このような症状がみられるとき、考えられる原因にはどのようなものがあるでしょうか。
太ももの痛みには、何らかの病気やケガが原因となって起こっているものもあります。
骨や筋肉・神経が原因で太ももの痛みが引き起こされている場合、考えられる病気やケガには主に以下のようなものがあります。
背中の骨には、神経や血管が通っている脊柱管という場所があります。この脊柱管が細くなり、神経や血管が圧迫されるようになったものが脊柱管狭窄症です。
圧迫された神経が太ももにつながるものであった場合、太ももの痛みやしびれを引き起こします。また、長い時間歩くことができず、休むと痛みやしびれが回復するという間欠性跛行も特徴的な症状です。
背骨はいくつもの骨が連なってできていますが、このうち腰の骨にあたる腰椎がずれることで脊柱管を圧迫する病気が腰椎すべり症です。
やはりこの病気も神経を圧迫することから、太ももなど下半身に痛みやしびれが現れます。
背骨の骨と骨の間でクッションの役割をしている椎間板が、本来あるべき位置からずれて飛び出した状態です。飛び出した椎間板が神経などを圧迫すると、太ももをはじめ下半身に痛みやしびれが現れます。
肉離れは、筋肉が収縮した状態から急激に引き伸ばされたダメージで筋肉が断裂するケガです。特に太ももに起こりやすいとされ筋肉の断裂の度合いによって痛み方も異なります。筋肉が断裂することで腫れや内出血を起こすことが多くあります。
骨や筋肉、神経の病気やケガ以外が原因で太ももの痛みが起こることもあります。主な原因には以下のようなものがあります。

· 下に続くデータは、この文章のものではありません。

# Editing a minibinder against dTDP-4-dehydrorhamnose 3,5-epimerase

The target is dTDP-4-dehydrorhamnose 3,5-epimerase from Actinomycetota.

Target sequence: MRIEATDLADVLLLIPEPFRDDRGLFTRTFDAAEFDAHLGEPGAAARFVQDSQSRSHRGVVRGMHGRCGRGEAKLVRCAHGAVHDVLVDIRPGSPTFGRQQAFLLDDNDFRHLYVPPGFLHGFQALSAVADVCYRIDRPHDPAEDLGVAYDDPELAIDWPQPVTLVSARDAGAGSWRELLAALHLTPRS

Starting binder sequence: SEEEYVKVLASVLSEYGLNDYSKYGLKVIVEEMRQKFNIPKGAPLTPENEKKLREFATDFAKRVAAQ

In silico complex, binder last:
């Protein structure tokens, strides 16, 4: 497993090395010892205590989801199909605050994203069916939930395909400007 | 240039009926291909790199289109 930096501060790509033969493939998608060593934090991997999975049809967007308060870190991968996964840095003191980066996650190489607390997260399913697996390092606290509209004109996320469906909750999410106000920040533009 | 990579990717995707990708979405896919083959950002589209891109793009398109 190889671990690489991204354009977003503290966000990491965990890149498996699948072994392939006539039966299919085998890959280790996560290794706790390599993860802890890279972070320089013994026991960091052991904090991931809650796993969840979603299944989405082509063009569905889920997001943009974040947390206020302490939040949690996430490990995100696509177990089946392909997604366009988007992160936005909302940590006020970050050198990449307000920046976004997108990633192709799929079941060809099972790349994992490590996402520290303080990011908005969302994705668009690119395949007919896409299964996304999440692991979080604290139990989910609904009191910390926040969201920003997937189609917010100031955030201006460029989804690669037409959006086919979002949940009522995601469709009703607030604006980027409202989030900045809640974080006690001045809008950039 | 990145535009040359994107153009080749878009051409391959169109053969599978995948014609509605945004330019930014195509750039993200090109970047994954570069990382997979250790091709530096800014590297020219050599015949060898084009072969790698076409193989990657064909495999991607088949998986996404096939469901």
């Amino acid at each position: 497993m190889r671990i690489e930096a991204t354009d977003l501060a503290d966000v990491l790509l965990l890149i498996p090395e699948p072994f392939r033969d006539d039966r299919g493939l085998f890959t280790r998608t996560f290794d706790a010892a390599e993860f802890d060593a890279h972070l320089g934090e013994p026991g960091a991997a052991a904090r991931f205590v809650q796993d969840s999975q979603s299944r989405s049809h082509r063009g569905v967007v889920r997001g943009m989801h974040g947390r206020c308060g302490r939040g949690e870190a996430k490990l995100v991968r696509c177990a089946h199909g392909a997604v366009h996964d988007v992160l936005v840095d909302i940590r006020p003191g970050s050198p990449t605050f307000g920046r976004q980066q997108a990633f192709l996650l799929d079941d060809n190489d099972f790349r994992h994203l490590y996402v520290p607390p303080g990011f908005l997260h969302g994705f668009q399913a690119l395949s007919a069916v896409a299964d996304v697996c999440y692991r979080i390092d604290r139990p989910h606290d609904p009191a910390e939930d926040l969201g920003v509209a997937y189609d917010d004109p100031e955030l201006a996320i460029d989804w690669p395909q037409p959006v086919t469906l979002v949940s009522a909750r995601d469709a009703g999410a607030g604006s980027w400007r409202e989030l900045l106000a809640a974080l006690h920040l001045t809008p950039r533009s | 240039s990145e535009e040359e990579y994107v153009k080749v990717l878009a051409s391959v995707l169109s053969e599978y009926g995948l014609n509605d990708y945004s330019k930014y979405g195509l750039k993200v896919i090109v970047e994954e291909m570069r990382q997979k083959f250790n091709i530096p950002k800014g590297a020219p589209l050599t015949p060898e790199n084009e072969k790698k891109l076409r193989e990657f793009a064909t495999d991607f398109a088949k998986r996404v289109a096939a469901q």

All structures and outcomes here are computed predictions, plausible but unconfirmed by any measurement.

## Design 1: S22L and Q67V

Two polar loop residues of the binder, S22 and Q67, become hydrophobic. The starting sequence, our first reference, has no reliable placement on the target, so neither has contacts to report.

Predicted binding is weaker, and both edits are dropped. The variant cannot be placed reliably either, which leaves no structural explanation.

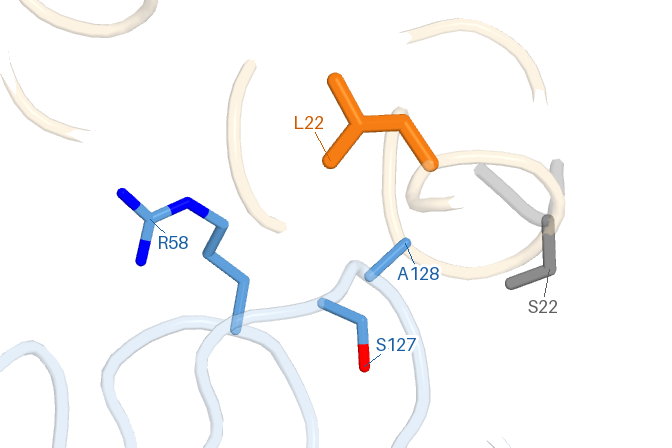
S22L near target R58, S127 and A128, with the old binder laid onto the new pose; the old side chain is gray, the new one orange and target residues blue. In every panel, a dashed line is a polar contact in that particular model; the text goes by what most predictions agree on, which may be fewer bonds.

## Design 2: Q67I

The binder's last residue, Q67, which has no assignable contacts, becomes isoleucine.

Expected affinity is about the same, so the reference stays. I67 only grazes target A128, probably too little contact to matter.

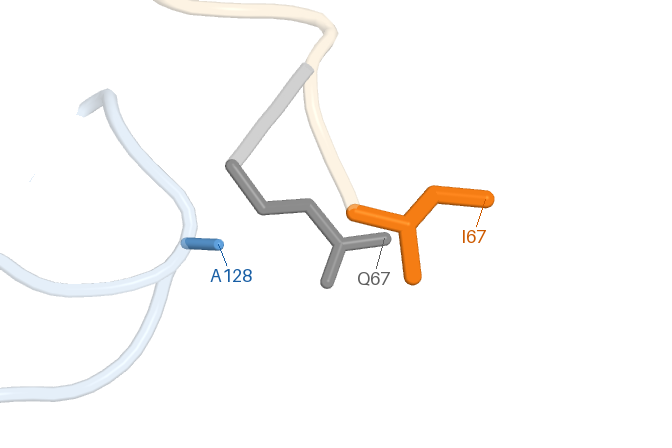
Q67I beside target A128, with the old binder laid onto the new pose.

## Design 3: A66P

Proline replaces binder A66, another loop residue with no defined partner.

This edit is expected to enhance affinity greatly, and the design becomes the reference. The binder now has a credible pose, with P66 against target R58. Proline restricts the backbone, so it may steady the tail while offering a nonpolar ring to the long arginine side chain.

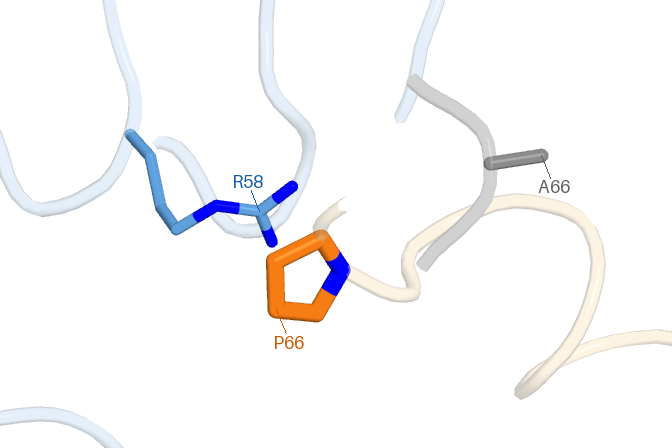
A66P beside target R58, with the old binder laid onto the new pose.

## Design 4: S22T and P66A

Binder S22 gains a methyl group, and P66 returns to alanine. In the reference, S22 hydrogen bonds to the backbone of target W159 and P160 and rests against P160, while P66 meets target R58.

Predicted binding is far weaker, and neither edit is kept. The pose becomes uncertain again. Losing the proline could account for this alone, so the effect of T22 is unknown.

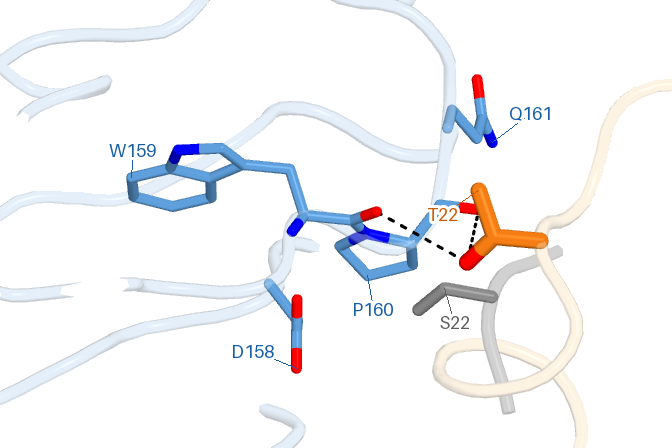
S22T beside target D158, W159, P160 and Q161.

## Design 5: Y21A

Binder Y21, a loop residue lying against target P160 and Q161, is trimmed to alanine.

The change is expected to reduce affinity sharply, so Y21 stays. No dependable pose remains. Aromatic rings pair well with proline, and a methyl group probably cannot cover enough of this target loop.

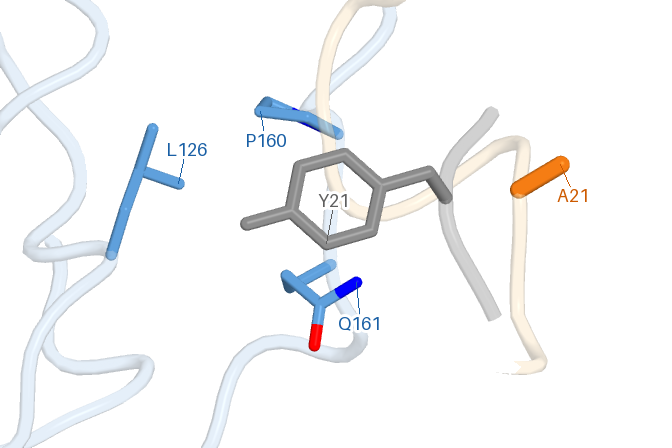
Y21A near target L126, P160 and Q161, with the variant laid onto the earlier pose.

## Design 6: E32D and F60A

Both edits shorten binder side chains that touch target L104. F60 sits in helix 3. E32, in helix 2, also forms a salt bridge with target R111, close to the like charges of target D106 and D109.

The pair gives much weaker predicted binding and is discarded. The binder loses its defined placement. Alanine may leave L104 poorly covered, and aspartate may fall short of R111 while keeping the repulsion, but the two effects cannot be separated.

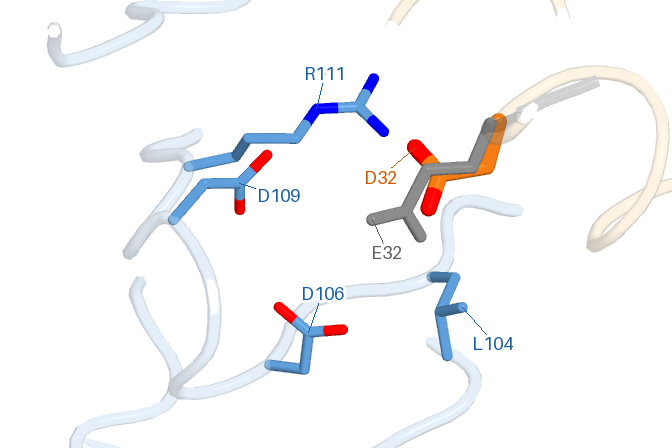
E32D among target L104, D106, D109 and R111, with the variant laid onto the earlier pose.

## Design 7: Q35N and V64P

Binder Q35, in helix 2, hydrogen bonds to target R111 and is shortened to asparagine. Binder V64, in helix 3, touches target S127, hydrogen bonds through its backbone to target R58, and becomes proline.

蜂窩織炎は、皮下の脂肪組織などが細菌に感染した状態です。
一般的にはケガなどの傷口から起こることが多いですが、虫刺されや自分では意識しないほどの小さい傷、傷がない場所にも発生することがあります。
蜂窩織炎は細菌感染による炎症であるため、痛みのほかに患部の赤みや腫れ、程度によっては全身の発熱などが伴います。

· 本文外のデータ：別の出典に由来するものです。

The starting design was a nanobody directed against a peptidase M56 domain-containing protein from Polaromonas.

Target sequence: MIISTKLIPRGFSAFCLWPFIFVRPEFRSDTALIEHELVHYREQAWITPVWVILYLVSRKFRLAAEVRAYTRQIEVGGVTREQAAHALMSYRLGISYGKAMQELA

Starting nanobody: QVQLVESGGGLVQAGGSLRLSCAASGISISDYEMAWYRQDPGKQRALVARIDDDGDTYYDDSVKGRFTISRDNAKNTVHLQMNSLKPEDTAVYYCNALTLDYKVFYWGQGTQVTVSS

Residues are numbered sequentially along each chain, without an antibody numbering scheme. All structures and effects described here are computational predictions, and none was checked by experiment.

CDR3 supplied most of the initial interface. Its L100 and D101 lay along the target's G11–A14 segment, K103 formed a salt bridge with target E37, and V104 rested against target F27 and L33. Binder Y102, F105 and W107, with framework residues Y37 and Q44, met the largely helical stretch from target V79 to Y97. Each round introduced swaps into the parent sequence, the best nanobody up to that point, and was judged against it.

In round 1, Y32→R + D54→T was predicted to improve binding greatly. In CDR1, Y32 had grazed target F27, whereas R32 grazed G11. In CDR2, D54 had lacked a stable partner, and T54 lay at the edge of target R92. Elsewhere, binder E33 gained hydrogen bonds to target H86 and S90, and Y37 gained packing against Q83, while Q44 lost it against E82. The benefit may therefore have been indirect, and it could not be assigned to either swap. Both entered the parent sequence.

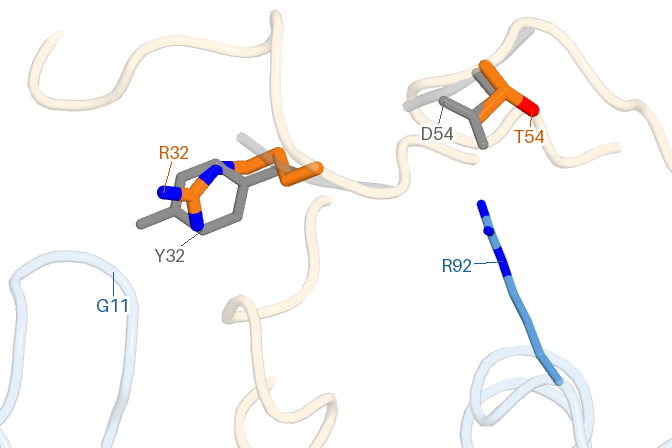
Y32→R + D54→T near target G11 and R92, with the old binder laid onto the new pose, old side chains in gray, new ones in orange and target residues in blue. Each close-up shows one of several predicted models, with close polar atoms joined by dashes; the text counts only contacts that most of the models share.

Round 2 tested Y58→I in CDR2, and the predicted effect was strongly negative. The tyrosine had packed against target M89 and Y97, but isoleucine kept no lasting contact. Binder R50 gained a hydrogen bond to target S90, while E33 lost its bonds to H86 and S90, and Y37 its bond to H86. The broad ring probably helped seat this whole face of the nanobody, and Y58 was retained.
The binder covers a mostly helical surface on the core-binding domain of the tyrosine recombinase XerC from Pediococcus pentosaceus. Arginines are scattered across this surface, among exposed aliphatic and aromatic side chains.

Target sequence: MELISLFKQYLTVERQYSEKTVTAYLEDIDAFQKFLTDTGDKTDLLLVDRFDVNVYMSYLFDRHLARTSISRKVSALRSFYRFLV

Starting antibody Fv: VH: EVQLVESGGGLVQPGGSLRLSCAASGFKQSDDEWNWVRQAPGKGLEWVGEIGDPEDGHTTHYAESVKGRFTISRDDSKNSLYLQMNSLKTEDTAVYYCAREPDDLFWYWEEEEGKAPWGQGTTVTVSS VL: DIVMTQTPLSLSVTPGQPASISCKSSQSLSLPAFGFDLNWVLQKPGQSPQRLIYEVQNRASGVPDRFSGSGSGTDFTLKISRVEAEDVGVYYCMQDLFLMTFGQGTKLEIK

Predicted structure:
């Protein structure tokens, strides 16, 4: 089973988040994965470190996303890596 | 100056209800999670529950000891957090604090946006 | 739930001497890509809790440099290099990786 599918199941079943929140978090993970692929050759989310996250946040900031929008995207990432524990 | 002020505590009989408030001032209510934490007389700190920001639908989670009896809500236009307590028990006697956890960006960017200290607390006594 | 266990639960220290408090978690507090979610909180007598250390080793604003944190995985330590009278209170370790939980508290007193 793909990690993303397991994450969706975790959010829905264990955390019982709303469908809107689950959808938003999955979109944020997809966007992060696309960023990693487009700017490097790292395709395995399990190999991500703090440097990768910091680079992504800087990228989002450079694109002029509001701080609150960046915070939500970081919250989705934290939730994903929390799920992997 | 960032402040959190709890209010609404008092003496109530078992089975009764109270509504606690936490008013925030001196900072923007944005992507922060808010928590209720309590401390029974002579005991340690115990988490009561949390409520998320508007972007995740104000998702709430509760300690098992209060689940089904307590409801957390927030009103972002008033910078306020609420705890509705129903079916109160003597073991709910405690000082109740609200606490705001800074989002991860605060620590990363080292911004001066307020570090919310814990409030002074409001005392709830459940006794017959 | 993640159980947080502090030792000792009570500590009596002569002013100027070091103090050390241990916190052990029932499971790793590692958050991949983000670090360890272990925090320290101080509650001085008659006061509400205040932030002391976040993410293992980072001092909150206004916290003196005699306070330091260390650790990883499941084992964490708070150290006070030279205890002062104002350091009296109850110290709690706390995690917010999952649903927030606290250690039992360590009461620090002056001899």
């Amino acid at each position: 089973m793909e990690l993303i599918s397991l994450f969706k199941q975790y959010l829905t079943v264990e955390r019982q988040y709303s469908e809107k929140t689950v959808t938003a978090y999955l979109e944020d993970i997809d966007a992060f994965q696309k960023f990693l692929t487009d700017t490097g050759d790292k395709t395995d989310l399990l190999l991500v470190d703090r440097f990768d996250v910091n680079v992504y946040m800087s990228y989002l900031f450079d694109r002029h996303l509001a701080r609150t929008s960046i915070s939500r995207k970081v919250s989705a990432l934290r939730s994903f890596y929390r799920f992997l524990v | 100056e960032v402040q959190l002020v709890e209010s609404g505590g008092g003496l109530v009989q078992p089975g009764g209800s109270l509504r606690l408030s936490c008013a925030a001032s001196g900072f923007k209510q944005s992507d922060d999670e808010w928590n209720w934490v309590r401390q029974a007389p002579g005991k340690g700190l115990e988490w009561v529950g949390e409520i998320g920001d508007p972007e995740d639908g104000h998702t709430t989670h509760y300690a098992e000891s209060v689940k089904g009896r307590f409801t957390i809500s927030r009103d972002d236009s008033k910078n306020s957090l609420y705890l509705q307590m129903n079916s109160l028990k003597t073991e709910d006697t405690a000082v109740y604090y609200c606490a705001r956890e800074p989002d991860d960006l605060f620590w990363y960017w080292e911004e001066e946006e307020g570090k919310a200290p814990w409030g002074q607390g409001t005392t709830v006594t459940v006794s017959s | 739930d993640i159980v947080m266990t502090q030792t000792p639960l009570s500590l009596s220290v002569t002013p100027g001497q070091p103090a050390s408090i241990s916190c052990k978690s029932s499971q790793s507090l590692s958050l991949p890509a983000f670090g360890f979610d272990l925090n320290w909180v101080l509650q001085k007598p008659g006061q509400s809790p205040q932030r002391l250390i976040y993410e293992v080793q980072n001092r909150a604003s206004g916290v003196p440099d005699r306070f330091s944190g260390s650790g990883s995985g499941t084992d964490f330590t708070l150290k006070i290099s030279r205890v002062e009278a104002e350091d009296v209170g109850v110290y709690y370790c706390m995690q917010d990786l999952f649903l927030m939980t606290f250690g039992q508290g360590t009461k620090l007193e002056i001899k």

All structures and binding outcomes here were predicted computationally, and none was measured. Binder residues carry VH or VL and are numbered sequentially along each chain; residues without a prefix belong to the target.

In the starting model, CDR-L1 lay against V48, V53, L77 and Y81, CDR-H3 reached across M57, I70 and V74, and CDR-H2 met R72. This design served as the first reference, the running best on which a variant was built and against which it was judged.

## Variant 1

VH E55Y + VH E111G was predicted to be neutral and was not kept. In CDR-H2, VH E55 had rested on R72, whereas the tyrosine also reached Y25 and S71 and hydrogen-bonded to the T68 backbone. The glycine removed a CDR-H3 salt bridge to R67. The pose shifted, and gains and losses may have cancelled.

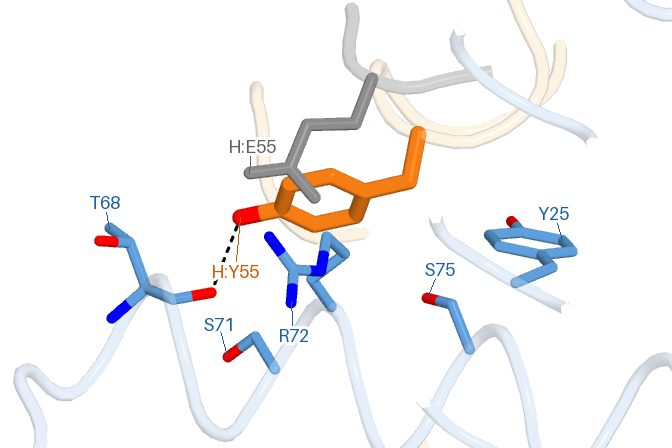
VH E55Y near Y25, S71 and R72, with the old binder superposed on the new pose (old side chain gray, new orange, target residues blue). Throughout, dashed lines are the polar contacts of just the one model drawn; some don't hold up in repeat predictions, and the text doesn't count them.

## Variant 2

線維筋痛症は原因不明の病気で、全身に強い痛みを生じるものです。骨や筋肉の変異ではなく、脳内の痛みを感じる機能の異常により起こるといわれています。
痛みのほかにうつ状態や睡眠障害を引き起こすことがあります。また疲れやすい、患部がこわばるといった症状を訴えるケースもあります。
原因としては、低体温、低血圧、低血糖、甲状腺機能低下、生活環境にあるストレス(頑張りすぎる、責任感が強い、何もかも一人で背負っている状況)、運動量の低下など、さまざまなものが挙げられます。
検査では特別な異常がないのが特徴で、線維筋痛症と診断できる検査はありません。適切な診断を受けるために、早めに専門医に相談することが大切です。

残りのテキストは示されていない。